I do think there is a danger of the couple becoming too obsessed with the creation of the child and losing sight of the gift of the conjugal act. The couple should maintain prayer and seeking God’s will in the process. If the the marital relationship declines in such a way as to create a sense of objectifying the act or disrespect for one another or damaging the unitive and procreative aspects to the marital act then it is possible that they need to step back and regroup. Infertillity is a very difficult cross.
 
Mom2Girls, I think it is terrible that you are being judged so much just for doing artificial insemenation. I’m sure you’re a wonderful mother and you are obviously very grateful for your children 🙂

Did you look into adoption at all? I know how difficult it is to adopt, as one of my mom’s friends had to go all the way to Guatamala just for her kids. It was a looooong, drawn out process. In theory, adoption is a beautiful option, but in reality, it’s difficult, expensive, time-consuming, and loaded with red tape. I suppose artificial insemenation is easier as long as you have the money.

I personally think artificial insemenation is somewhat of a selfish option if you are able to adopt, but I know that no situation is that simple.
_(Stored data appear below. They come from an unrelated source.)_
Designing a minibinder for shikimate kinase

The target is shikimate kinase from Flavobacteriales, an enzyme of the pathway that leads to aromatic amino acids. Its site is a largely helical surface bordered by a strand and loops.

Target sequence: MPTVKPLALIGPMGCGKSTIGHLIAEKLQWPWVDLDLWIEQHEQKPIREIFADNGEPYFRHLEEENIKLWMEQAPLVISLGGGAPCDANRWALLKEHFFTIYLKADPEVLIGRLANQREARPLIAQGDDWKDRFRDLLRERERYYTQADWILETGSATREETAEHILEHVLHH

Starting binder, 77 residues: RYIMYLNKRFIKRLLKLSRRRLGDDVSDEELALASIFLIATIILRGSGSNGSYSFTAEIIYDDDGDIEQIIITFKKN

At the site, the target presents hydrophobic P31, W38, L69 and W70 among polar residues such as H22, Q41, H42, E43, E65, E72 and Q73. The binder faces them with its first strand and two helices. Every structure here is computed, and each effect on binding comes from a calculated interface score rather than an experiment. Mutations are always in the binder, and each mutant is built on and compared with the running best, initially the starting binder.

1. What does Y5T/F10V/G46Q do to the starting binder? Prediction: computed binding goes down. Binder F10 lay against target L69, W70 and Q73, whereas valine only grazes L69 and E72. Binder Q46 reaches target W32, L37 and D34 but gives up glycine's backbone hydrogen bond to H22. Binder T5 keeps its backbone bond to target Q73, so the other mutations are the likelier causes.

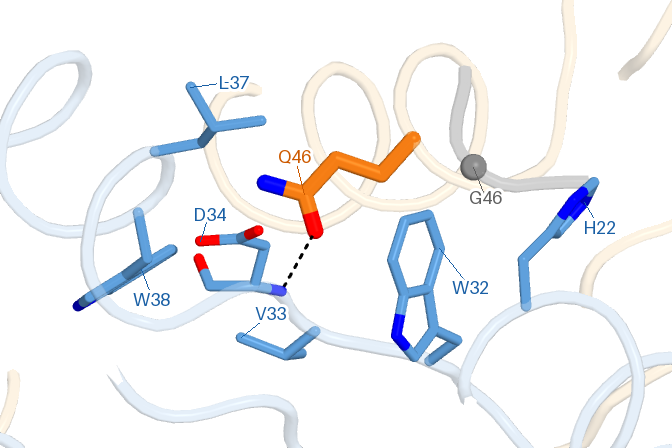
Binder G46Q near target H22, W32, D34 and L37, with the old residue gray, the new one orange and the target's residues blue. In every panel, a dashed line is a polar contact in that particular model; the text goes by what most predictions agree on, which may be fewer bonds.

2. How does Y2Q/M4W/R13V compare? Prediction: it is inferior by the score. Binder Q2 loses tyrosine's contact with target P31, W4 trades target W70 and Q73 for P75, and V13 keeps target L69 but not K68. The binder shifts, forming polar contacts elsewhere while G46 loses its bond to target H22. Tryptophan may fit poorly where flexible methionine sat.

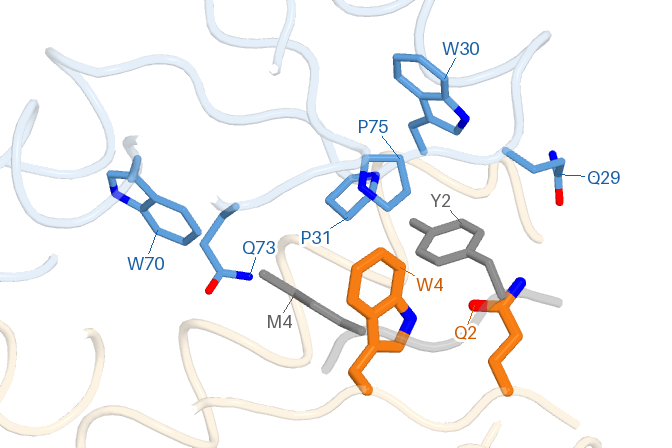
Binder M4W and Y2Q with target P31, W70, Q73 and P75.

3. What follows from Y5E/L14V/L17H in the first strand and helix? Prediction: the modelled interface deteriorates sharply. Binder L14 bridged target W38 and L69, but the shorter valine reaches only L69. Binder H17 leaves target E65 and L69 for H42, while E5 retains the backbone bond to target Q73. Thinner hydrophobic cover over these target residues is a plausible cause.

If I have not been in your situation, who am I to judge? Only God understands everything you have been through. I find it sad that you are being condemned by those around you when the fact remains that we ALL sin. If I shunned all known sinners from my life, I would have no friends. It is obvious that you cannot undo the past, so just move on with your future as a wonderful mother.

AND REMEMBER… the Mass is not necessarily a social setting. Therefore, who cares if the Catholic community in your neighborhood shuns you? GOD isn’t shunning you. GOD welcomes ALL people at ALL times. If those around you are looking down on you, tell them to remove the beams from their eyes 😉 Go to Mass anyway. The Lord wants to see you there!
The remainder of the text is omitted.